* _ASSIGNMENT_: Lines in the records below that contain the word "also" must each be copied.

* _RECORDS FOR PROCESSING_:

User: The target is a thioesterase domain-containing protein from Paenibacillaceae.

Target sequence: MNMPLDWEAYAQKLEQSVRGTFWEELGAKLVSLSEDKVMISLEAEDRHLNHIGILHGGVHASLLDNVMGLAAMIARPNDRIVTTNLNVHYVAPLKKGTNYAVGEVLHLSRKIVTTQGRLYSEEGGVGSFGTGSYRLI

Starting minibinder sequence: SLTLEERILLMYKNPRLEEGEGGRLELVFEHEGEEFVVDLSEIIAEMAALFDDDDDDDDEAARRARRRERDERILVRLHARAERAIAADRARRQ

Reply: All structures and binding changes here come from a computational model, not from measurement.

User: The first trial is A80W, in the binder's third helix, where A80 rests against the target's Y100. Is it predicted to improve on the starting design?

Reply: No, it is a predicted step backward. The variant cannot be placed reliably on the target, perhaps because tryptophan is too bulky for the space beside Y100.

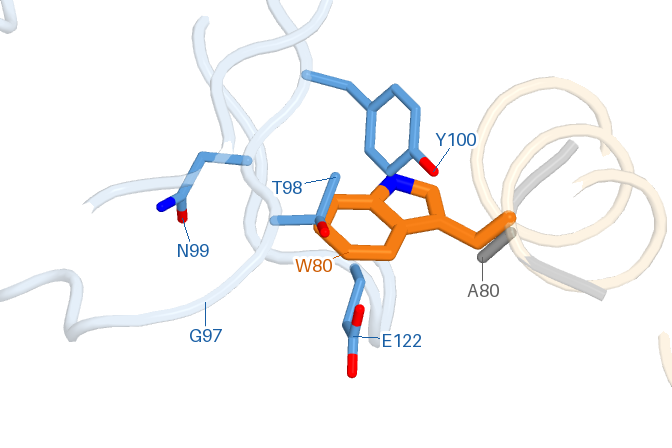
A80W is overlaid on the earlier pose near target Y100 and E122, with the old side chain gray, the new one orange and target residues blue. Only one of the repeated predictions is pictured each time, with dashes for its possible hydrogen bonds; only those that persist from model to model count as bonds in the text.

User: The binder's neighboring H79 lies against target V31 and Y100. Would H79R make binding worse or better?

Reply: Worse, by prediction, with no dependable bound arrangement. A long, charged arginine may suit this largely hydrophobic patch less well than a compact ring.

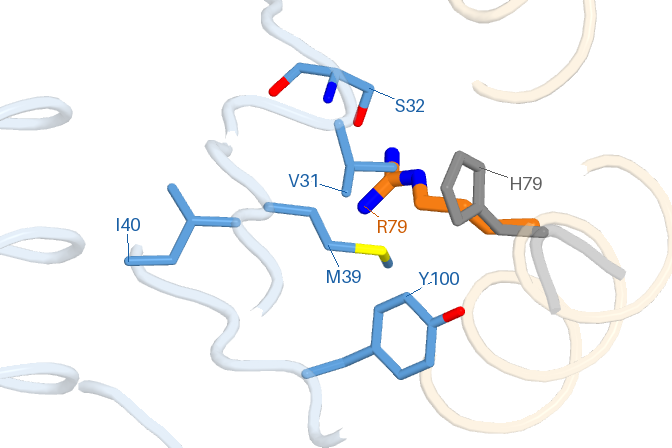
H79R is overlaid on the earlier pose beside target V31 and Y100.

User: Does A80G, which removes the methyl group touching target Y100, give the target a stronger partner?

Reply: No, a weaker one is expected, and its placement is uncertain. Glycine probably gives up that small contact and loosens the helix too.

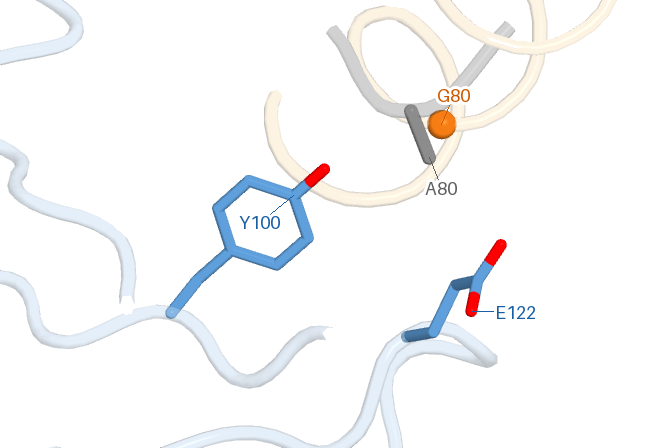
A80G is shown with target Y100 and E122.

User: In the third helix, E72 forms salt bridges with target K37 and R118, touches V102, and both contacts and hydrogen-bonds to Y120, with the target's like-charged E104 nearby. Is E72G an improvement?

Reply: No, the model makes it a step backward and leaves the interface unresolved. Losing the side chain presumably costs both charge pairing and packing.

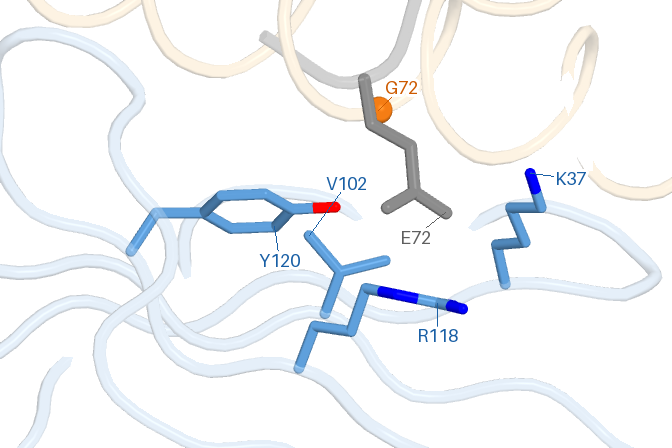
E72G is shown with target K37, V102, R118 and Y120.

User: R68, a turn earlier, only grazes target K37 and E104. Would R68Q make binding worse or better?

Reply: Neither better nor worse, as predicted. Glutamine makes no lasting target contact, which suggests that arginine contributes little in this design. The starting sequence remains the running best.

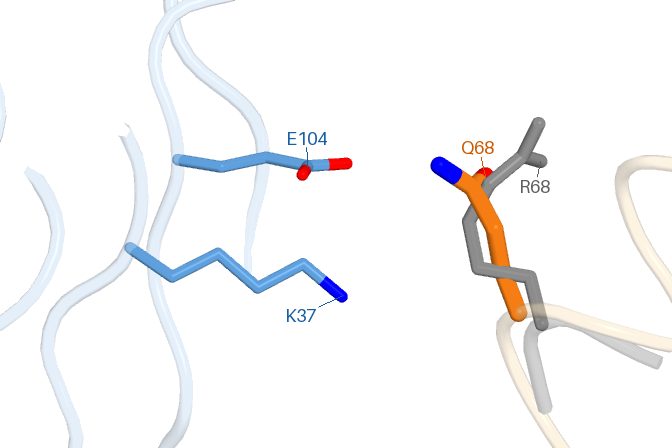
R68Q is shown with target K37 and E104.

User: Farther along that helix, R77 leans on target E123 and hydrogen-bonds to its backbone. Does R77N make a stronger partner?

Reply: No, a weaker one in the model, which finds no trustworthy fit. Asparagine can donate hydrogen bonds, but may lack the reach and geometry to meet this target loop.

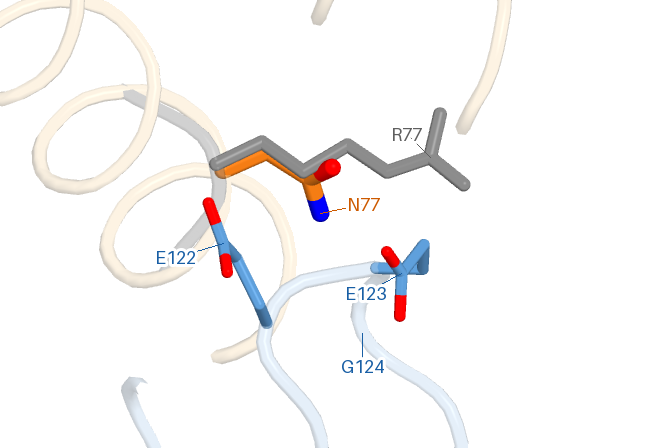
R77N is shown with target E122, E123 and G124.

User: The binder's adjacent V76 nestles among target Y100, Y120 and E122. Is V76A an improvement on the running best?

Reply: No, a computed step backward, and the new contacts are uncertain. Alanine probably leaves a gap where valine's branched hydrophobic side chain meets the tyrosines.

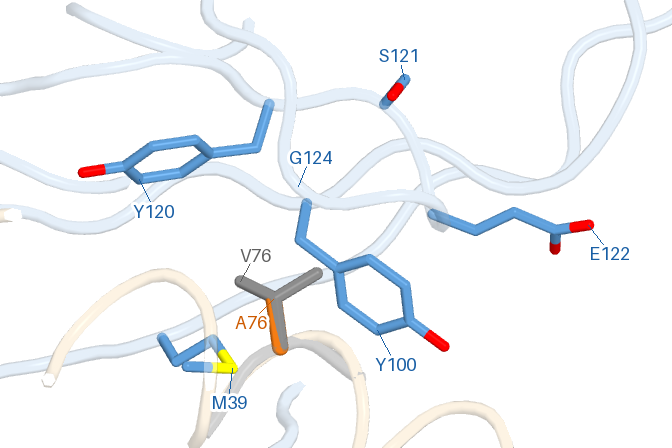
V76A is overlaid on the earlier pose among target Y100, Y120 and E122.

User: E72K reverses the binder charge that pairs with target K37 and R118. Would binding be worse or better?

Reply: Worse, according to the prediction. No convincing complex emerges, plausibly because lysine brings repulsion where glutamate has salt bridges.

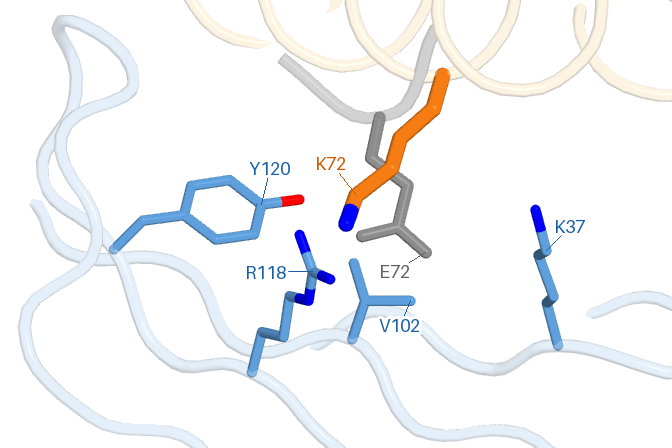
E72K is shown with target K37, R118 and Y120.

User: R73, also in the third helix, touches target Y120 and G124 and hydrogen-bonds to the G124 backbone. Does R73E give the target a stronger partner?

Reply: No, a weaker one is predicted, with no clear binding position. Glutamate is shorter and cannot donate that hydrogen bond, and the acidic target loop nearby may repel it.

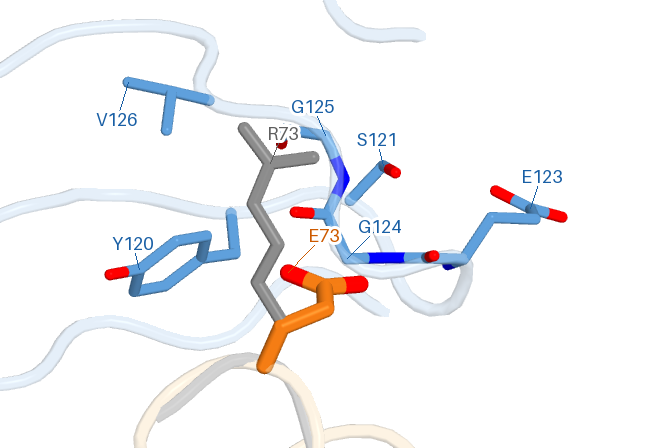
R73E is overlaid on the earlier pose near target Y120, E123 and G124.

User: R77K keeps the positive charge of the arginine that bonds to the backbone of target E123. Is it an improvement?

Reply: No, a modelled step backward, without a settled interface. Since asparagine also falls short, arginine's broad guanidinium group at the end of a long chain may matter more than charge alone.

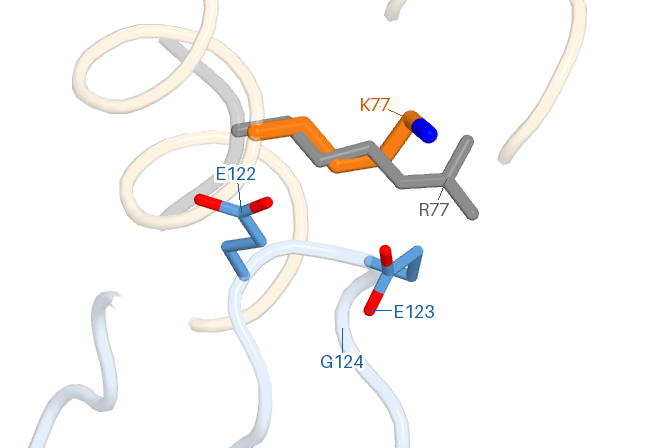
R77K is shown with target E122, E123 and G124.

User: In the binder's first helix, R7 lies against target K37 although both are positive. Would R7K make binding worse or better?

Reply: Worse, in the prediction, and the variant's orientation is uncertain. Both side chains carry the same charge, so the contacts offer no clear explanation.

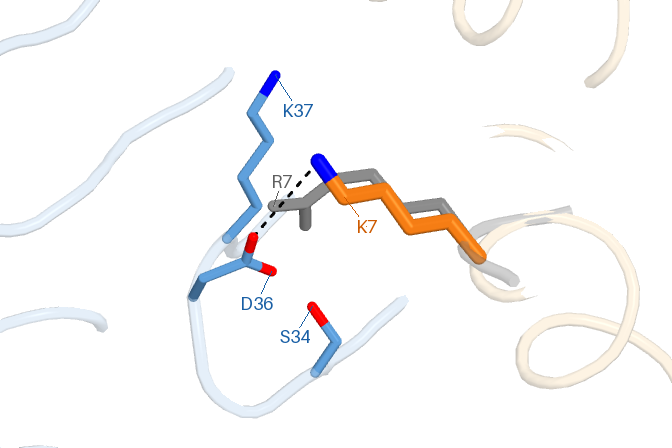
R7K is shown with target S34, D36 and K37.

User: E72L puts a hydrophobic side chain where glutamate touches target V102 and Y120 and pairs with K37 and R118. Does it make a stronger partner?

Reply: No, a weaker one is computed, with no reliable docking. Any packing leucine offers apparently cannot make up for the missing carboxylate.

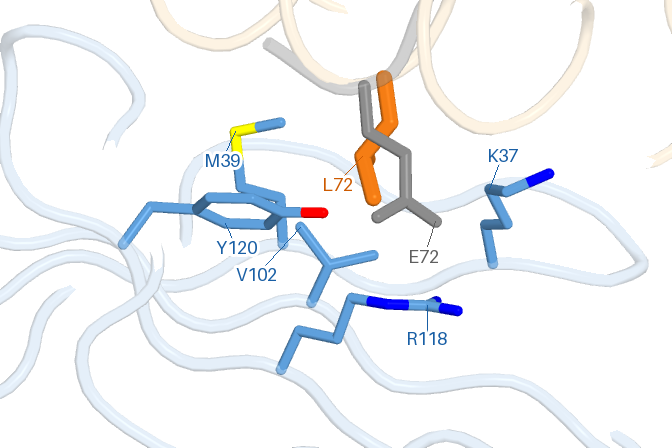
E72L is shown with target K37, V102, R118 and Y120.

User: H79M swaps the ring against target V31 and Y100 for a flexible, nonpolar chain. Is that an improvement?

* _EXERCISE RESULT_:
User: R73, also in the third helix, touches target Y120 and G124 and hydrogen-bonds to the G124 backbone. Does R73E give the target a stronger partner?
Reply: No, a modelled step backward, without a settled interface. Since asparagine also falls short, arginine's broad guanidinium group at the end of a long chain may matter more than charge alone.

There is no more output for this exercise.